以一件贯头衣来说,有点太冷的季节来临了。装在皮革项圈上的锁链,对部分裸露出来的皮肤来说冷到会痛的季节已经很接近。
但是她并不讨厌冬天的空气。
逃出来后,一边踢着雪、一边吐出白色水蒸气彼此欢笑的那些日子,比起春天、夏天、秋天,冬天更能切身感受到。
降水的话,就会下起雪吧。
她对在空中粉刷的薄云,抱着些许期待。
「姊姊!」
骚动告一段落后,她在公园广场想着明天的天气,而有个少女飞奔到她身边。
壱季。
黑发黑瞳,穿着异国服装,虽然没有血缘关系,但是奴隶少女最疼爱的可爱妹妹。
「来晚了,非常抱歉……!因为被脑袋不正常的狂信者拖住脚步──啊。比起这个,您没事吗!?那个变态勇者呢!?藏在哪里呢!?我马上处理掉!」
「……别担心,他回去了。」
她紧紧抱住妹妹,让还没掌握事态而张皇失措的她冷静下来。就像小时候彼此贴近身体取暖一样,将肌肤的温暖传达给她。
「……因为有人帮我了。」
「是、是这样吗。」
得知姊姊平安无事,被紧抱的壱季安心地松了口气。
然后在奴隶少女的手腕中,无精打采地垂下头。
「非常抱歉,姊姊。
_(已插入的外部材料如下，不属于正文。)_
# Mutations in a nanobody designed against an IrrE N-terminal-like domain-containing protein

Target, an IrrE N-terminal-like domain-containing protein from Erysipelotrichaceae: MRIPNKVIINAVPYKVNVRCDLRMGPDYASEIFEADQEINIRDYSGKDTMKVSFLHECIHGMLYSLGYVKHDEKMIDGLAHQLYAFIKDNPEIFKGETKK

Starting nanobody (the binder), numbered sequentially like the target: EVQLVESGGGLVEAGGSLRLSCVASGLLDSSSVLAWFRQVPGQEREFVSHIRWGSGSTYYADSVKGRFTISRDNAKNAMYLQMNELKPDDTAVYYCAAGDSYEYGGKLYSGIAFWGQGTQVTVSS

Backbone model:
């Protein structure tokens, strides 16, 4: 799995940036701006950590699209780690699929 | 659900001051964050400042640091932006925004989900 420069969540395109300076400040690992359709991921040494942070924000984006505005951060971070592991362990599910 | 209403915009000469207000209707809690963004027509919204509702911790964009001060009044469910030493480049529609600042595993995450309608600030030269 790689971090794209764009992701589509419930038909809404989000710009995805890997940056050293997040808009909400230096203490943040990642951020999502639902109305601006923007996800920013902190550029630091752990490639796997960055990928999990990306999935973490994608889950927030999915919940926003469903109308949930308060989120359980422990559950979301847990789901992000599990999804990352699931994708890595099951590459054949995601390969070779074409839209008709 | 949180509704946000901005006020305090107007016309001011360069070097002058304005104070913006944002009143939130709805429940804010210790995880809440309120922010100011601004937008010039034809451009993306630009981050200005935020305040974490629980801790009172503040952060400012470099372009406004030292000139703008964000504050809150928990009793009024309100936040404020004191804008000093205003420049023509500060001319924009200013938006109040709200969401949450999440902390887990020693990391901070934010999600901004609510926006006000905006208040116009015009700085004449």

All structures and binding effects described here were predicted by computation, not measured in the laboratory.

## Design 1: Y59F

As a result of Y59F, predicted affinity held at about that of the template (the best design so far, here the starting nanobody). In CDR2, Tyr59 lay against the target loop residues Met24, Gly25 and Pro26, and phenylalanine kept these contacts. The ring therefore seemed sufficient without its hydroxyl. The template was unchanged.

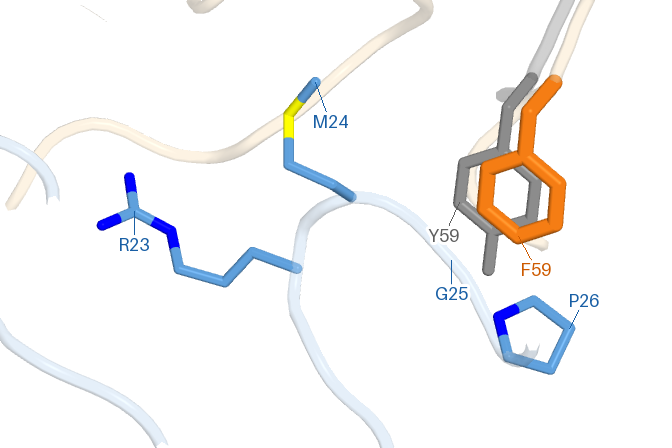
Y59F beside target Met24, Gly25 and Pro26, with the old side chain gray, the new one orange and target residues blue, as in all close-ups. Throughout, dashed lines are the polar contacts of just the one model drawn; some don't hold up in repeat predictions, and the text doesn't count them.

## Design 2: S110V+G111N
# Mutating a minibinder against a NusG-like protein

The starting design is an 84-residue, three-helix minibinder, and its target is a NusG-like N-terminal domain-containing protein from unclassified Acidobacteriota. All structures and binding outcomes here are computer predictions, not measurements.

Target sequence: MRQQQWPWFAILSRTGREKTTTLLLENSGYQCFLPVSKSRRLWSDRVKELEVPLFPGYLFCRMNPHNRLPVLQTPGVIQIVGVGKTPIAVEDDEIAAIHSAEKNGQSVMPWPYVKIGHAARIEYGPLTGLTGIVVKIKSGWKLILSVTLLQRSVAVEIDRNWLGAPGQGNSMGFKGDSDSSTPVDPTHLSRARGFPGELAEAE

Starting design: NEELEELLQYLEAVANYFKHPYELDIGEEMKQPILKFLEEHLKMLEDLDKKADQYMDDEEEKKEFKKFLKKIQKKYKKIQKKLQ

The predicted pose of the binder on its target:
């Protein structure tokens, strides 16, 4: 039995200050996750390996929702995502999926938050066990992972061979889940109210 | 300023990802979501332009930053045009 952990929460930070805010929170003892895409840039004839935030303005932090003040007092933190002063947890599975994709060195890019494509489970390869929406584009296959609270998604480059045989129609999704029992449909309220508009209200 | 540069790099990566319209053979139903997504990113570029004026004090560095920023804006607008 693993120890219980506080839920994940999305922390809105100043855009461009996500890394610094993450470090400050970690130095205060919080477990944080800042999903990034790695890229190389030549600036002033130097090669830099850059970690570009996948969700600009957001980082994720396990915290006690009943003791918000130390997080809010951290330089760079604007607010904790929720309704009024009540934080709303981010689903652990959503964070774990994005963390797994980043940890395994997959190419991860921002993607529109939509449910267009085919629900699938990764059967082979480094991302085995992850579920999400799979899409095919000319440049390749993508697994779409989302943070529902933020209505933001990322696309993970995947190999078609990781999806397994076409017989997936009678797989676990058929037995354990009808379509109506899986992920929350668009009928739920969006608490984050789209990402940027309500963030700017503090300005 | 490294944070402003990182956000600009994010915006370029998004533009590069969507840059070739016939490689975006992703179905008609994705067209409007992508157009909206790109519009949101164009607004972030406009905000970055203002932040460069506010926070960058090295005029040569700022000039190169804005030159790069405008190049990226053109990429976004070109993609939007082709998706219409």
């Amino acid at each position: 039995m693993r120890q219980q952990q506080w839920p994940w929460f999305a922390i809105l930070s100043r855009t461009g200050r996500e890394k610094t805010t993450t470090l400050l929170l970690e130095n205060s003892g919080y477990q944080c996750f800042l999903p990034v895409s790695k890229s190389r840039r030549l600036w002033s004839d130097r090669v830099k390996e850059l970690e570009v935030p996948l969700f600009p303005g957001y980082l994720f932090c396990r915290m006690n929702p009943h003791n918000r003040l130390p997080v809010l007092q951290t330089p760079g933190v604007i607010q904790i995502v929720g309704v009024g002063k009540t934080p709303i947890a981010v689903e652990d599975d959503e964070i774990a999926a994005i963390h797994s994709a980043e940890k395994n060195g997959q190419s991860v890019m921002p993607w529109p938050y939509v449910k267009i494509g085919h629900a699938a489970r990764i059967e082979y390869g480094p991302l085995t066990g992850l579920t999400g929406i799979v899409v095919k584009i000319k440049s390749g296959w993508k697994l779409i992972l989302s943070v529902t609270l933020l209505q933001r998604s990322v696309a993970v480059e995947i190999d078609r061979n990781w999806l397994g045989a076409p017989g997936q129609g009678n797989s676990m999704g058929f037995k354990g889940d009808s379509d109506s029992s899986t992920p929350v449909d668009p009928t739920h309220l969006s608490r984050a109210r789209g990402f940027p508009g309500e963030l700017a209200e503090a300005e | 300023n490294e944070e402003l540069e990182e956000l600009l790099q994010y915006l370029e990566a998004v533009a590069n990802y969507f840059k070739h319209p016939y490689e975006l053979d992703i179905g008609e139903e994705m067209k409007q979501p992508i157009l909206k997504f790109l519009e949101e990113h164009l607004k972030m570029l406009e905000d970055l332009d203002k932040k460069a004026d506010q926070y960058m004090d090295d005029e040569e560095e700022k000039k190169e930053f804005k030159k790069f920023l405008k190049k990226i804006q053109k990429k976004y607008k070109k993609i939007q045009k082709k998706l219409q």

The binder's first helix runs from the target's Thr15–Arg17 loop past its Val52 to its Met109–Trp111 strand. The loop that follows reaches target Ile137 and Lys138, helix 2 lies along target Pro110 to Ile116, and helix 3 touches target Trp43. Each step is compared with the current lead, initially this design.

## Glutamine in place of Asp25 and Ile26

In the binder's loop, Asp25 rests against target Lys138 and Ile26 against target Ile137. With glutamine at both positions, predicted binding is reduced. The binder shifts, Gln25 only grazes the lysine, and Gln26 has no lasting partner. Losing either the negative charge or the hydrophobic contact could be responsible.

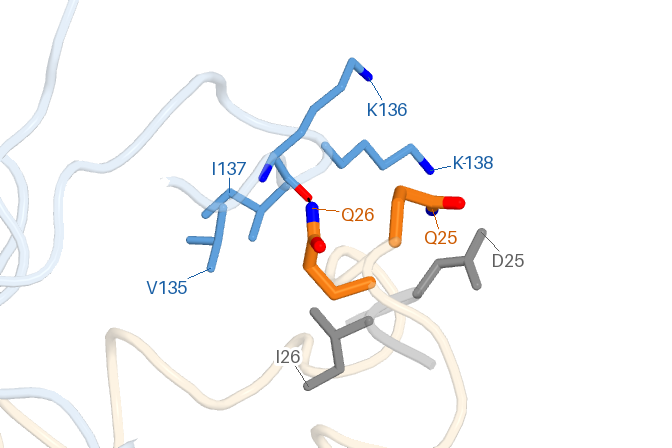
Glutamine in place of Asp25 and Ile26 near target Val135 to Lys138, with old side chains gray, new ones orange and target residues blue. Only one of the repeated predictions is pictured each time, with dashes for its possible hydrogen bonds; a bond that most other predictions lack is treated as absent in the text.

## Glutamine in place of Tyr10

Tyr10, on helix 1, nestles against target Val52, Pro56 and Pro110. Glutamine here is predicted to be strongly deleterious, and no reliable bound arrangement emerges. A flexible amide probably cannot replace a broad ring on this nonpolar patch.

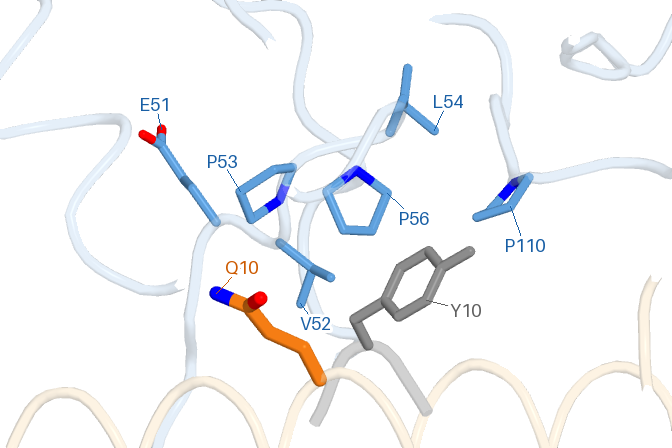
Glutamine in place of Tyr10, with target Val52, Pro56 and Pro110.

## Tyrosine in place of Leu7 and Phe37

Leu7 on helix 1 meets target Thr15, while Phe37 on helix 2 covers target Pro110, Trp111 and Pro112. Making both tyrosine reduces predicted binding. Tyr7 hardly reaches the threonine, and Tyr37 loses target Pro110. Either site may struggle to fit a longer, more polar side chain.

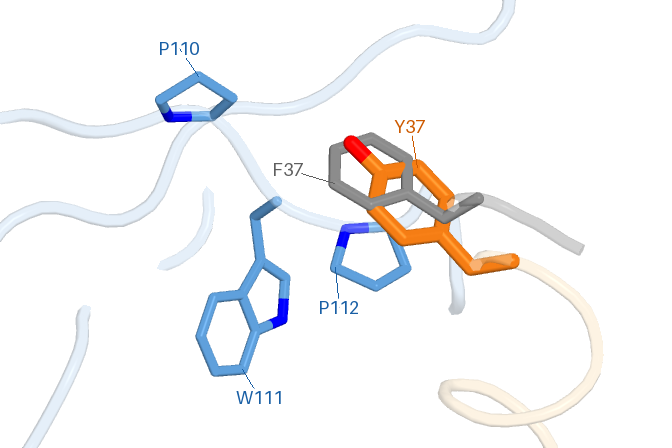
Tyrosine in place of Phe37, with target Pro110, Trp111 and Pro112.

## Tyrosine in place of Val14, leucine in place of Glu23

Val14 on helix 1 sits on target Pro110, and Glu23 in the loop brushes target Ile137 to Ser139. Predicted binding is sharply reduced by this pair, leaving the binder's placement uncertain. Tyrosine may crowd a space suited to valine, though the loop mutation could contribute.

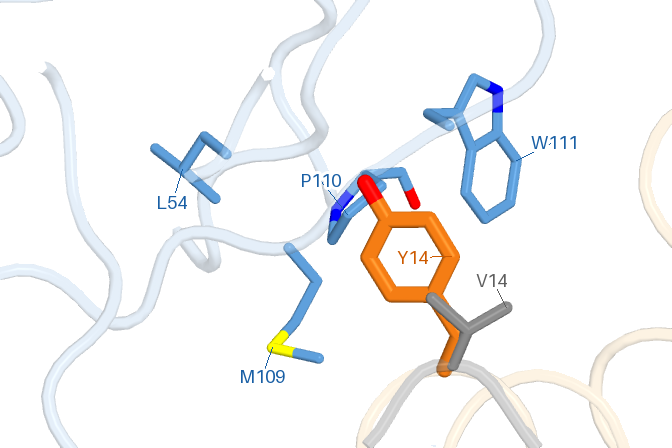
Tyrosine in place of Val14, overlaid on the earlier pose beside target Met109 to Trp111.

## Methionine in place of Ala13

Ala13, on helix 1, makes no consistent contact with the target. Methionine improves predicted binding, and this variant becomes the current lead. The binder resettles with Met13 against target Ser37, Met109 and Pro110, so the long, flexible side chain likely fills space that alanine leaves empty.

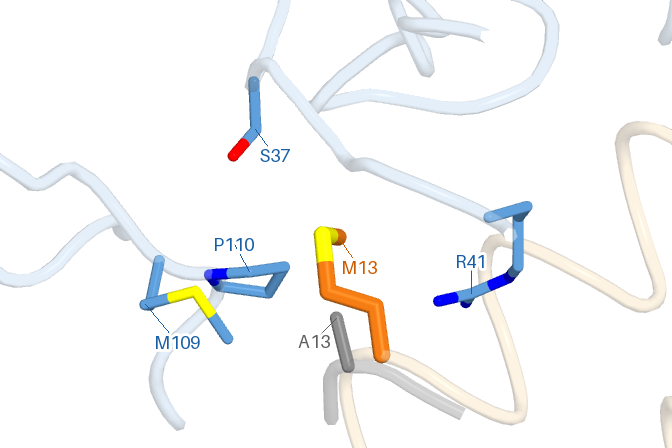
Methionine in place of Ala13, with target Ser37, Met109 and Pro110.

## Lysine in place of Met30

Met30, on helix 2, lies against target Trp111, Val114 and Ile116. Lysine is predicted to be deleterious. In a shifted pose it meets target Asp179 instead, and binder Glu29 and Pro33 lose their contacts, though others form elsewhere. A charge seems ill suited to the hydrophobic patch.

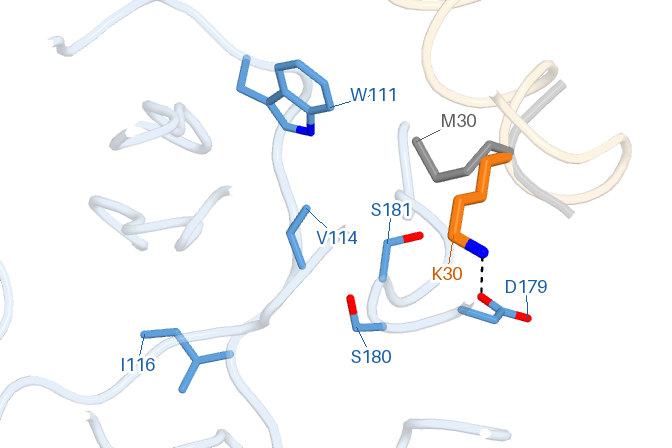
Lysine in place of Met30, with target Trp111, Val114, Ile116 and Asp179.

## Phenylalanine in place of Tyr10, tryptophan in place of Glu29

这次没能帮上忙,还夸下海口,实在非常可耻。姊姊也对不肖的妹妹感到无奈吧……」
「……没关系。壱季一直都很努力。一直很珍惜我。我知道的,最爱你了喔,壱季。」
「姊、姊姊……」
明明只是传达了理所当然的事情,但壱季却开始流泪。
「感谢您这么说,呜呜,我也最爱姊姊了……!」
「……呵呵,太好了。」
她轻轻抚摸惹人怜爱的妹妹的头。
「话说,帮助姊姊的是哪位呢。既然能和勇者对抗,应该是个壮士。应该不是……波尔诺格先生呢。」
「……嗯,该怎么说呢。」
这个都市中,还有对己方友好且能与勇者对抗的人吗。妹妹在记忆中寻找人选,而姊姊则为了选择形容的词汇而沉思。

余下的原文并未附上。